Monday was horrible. I did get a good night’s rest but my body certainly didn’t think so. I got up to drag what felt like 15,000 pounds out of the bed and around the house. Again, everything hurt and my brain was resting comfortably on my pillow. It did not follow me out of bed.
The worse feeling in the world is having pain so bad you cannot open a bottle, lift a bag, or move something from one side of the room to the other. My arms, legs and back wanted to lock up. Added to this my heart jumped around in my chest dancing to some way out hip hop beat.
Yes, the hardass took a hike leaving the wimp and I threw in the towel on Monday. I took a nap hoping for relief but vowed I would do some research, call my doctor, consult the spirits, chant, whatever I needed to do I was going to do it because I was determined to know what exactly was causing my pain. Was it the chemo, the reduction in prednisone, what exactly?
While napping, my doctor called. I heard the phone ring but I didn’t feel like exerting the energy needed to get the body up. Some hours later — realizing sleep was futile — I did check the message and called my doctor’s office and what did they tell me. My blood values from Friday showed my potassium was low, again.
Normal potassium levels in the blood range from 3.5-5.0. Mine was 2.9. This time I could not blame diuretics for the loss of potassium. I was also very surprised to hear this because I’ve been taking 20 mEq twice a day and I eat boatloads of avocados, tomatoes, bananas, green peas, strawberries, cantaloupes, etc. What the heck? Now I must take 40 mEq twice a day and that is no easy feat.
As it is I’m playing pinball wizard with my supersized tonsils and these horse pills to get two down per day, now I must try to swallow four? Well, yes I do and most of the time the stuff turns into chalk anyway before finally hitting the tummy.
After hanging up with the nurse I popped the first one. It went down well. The second one, however, well that was a game of pinball wizard before finally turning into chalk which I swallowed. I took a nap and slept for hours. Hours? Yes, hours. I didn’t know I had it in me. When I awakened, the first thing I noticed was no pain. I could not believe it. My thumb felt fat but it didn’t hurt. I had no pain in the muscles of my arm — the really big deal for me — and no pain in the lower back.

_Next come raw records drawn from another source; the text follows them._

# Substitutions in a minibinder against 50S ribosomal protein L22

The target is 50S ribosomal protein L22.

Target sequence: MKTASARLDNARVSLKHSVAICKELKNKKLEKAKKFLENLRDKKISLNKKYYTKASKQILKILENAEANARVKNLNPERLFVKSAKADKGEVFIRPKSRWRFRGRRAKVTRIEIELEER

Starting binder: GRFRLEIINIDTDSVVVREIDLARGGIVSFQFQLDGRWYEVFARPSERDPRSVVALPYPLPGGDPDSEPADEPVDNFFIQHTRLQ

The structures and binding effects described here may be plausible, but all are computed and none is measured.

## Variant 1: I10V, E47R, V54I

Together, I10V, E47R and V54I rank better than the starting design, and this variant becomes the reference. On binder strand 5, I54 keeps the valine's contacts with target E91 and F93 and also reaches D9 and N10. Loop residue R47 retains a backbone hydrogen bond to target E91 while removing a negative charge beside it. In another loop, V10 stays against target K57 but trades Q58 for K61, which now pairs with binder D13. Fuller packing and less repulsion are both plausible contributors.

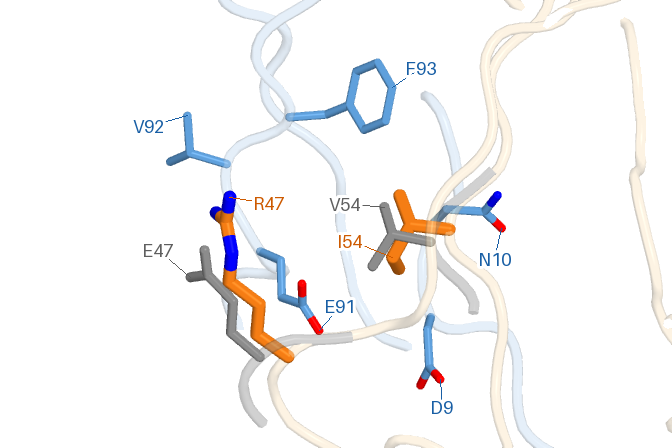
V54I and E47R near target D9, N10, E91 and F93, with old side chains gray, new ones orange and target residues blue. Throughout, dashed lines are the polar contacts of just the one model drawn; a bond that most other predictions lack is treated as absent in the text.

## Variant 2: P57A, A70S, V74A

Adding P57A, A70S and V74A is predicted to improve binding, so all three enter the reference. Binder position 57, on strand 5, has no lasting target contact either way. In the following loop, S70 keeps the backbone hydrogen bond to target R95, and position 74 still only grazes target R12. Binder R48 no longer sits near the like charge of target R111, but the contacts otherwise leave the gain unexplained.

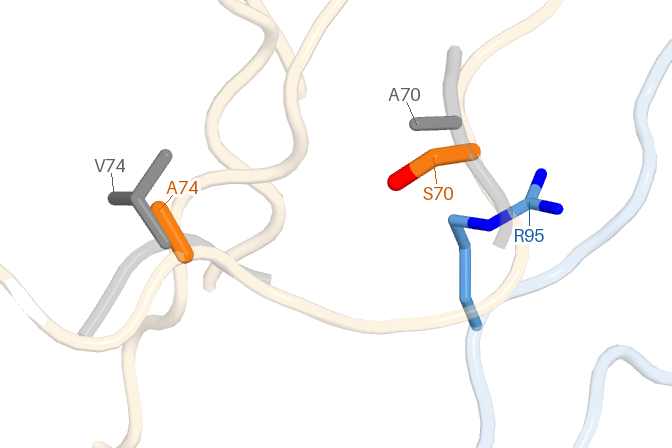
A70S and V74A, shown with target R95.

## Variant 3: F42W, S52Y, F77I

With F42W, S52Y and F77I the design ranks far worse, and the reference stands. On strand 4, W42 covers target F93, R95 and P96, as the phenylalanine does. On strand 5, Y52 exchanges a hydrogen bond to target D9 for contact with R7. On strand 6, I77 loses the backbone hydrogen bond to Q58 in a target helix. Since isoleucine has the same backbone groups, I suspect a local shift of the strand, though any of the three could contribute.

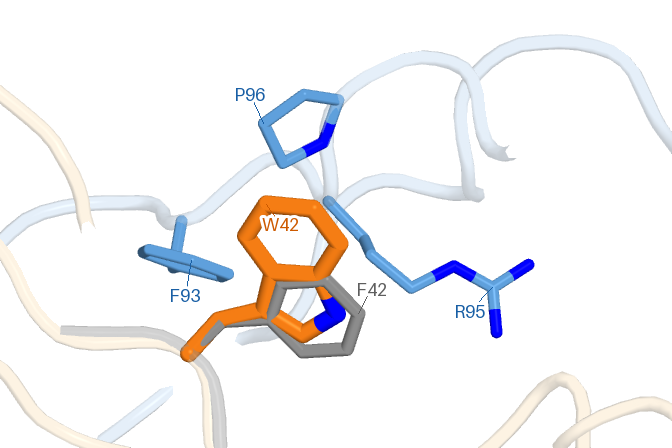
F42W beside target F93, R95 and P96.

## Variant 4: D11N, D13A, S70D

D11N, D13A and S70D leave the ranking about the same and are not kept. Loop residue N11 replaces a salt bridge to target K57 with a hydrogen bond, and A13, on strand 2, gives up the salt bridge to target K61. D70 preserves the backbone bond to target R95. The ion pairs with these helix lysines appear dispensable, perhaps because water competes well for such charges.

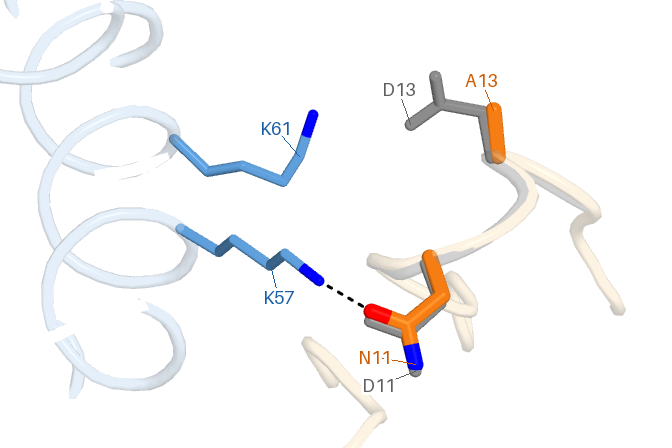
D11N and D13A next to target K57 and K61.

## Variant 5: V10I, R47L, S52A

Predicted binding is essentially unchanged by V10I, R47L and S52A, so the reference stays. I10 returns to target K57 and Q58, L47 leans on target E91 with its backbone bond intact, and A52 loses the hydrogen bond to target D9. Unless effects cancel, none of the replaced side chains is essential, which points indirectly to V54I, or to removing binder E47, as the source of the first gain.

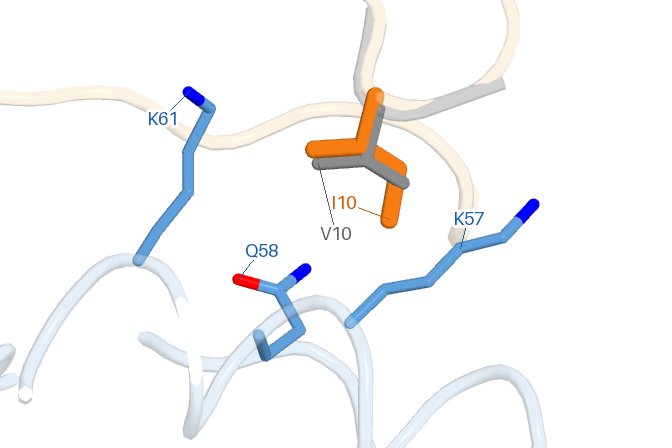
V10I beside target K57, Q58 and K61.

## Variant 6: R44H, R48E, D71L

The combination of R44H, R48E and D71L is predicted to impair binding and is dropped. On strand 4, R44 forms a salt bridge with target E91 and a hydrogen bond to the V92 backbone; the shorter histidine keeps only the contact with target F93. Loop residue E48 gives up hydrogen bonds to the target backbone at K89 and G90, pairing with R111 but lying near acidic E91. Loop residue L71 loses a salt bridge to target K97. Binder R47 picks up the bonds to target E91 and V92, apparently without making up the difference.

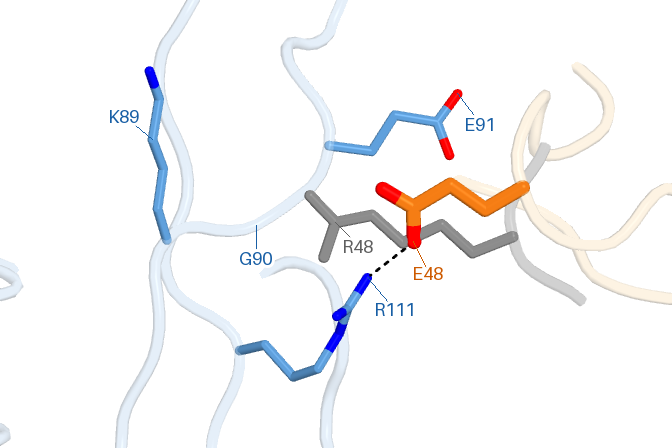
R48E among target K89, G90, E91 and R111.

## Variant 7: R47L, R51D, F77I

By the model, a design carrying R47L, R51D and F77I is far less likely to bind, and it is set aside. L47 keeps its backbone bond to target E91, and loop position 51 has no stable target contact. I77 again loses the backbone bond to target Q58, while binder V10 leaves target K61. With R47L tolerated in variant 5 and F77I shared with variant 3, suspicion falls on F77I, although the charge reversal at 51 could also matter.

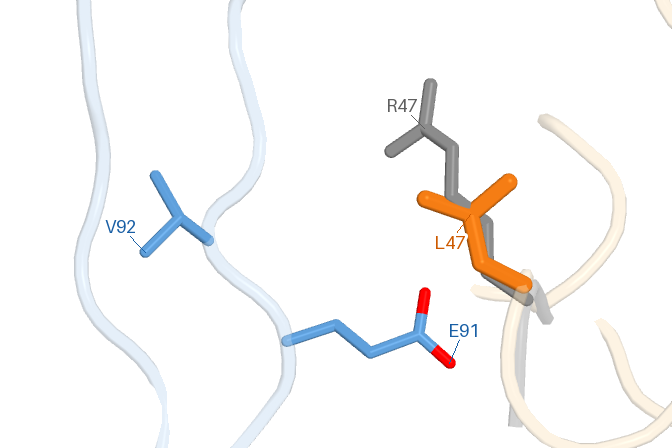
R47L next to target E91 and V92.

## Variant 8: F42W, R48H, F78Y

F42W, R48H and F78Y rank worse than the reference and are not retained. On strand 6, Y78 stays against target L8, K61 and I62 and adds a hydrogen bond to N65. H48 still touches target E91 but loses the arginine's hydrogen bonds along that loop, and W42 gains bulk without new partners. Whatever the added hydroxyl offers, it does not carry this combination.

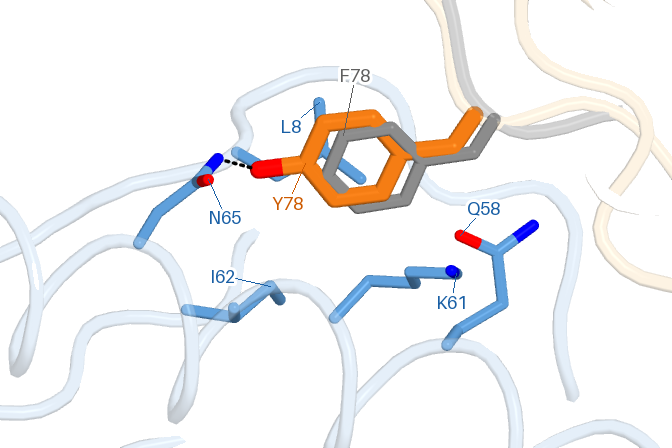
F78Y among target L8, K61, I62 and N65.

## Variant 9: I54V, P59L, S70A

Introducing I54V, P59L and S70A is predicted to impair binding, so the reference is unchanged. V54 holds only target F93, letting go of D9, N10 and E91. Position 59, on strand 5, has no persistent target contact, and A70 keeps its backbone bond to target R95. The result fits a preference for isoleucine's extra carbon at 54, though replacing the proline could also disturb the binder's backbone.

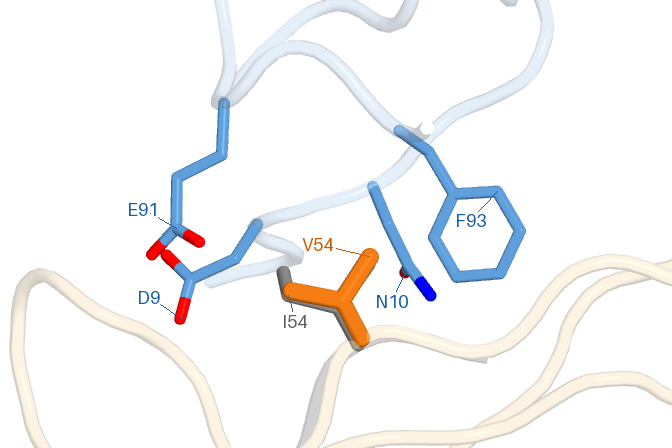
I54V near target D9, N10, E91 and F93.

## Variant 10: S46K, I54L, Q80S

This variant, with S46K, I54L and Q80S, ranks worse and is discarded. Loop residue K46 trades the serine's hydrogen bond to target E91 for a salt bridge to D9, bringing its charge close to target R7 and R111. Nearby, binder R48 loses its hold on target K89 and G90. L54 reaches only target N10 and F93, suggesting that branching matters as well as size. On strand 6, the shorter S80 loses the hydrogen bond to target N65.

I wanted to jump for joy but there was still that awful feeling in my belly. The fist was still there but I did notice my heart was no longer “Gettin’ Jiggy wit It” in my chest. A good sign indeed.
Ten hours had passed since my last pinball game which meant time to swallow more horse pills. I did, but I broke them in half before swallowing which made it easier, somewhat, without too much chalk. Hopefully, if my problem was truly the low potassium I should wake up in the morning with less pain. I hope, I hope, I hope.

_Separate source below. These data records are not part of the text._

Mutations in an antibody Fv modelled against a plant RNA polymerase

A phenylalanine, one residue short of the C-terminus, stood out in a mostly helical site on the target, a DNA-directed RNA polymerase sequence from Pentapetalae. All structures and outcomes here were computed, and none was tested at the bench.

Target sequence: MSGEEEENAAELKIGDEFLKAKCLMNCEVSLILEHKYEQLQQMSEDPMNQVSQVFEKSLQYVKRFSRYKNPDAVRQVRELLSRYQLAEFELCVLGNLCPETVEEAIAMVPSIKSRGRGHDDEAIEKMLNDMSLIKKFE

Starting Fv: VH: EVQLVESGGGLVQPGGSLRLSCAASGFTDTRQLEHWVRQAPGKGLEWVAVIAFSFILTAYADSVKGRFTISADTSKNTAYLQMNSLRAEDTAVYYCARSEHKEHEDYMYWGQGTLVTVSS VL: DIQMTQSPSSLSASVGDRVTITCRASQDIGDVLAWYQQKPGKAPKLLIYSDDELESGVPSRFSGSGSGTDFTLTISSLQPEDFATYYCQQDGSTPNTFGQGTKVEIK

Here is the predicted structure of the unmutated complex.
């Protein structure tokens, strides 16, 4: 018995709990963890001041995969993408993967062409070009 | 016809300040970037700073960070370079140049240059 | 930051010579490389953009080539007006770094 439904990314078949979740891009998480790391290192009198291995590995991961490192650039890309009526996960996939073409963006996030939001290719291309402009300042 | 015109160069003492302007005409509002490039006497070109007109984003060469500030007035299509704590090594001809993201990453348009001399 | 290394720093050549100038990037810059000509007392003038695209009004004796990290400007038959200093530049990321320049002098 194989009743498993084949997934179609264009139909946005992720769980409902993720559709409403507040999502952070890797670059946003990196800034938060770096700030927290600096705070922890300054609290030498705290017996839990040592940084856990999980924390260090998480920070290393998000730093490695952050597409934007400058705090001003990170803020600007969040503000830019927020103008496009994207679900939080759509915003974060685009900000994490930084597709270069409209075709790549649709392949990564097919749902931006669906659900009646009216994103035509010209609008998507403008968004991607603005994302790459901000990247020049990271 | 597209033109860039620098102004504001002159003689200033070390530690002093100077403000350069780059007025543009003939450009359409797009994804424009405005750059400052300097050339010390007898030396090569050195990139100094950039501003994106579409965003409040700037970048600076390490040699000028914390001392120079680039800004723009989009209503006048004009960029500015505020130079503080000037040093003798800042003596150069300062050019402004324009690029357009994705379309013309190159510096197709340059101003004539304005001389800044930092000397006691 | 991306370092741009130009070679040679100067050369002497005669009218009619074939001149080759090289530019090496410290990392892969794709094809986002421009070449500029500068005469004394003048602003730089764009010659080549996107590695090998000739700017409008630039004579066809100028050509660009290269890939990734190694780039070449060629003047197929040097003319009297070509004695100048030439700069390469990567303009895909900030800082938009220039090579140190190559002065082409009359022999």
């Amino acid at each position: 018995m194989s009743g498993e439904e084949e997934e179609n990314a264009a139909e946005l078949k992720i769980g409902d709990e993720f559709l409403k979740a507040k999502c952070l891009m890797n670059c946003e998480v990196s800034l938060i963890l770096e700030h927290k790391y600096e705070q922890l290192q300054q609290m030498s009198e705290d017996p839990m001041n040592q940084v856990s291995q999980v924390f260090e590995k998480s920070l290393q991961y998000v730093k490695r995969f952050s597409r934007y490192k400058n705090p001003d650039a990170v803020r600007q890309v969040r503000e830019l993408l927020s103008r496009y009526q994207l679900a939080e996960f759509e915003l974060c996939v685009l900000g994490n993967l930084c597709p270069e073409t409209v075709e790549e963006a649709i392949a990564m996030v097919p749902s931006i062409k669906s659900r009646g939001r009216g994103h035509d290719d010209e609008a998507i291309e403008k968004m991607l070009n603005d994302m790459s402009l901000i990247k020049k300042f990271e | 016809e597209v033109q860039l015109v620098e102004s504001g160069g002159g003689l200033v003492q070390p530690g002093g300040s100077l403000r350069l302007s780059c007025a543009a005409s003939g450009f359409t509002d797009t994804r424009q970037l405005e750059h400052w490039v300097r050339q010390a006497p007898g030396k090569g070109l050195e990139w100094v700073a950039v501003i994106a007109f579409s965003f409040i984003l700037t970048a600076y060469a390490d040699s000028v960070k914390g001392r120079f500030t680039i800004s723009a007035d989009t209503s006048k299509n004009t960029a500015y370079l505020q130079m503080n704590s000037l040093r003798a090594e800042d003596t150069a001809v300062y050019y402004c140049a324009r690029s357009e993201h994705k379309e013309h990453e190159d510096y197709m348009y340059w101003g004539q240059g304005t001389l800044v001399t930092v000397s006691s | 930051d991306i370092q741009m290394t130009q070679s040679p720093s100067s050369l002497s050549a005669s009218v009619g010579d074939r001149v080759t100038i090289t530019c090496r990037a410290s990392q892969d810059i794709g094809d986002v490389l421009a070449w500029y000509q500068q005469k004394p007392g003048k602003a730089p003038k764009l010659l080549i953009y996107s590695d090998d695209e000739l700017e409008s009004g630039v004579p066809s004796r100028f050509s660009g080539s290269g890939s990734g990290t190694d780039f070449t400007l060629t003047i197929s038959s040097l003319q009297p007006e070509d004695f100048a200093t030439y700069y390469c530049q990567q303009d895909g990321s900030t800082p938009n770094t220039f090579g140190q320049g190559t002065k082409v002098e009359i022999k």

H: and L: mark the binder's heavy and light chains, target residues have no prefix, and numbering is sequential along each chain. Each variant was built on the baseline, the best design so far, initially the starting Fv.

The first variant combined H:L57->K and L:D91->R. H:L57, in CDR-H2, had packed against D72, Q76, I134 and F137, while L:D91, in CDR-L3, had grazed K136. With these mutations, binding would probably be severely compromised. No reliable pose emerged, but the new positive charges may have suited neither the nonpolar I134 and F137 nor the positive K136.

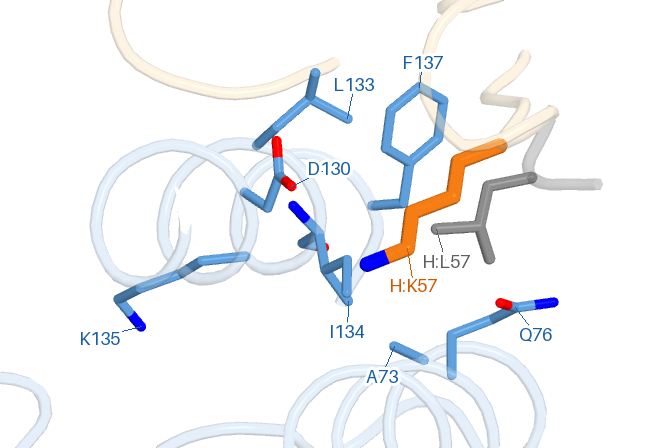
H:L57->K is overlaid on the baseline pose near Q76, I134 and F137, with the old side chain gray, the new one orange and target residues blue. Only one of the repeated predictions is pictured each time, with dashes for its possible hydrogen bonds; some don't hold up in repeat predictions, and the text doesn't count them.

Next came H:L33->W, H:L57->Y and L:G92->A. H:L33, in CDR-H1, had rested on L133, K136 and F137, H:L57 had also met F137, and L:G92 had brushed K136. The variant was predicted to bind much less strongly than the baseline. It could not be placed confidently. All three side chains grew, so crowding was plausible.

The question now is why? Why am I now experiencing low potassium?
I did some research and looked for an exhaustive list on the side-effects of chemo. I found a list entitled “Chemotherapy Side Effects – Understanding what they are“ and found Hypokalemia (Low Potassium) on the list.
I had all of the symptoms of moderate Hypokalemia (between 2.5 to 3.0), confusion, disorientation, weakness, irregular heartbeat, leg discomfort, extreme thirst, and discomfort of muscles. I had lots-o-cramping as well when trying to do anything around the house. I often needed to sit between tasks.
Yes, I need an iPhone app or a lab in my home, something that will let me know what’s going on with my body. I never suspected low potassium and I certainly never suspected Cytoxan.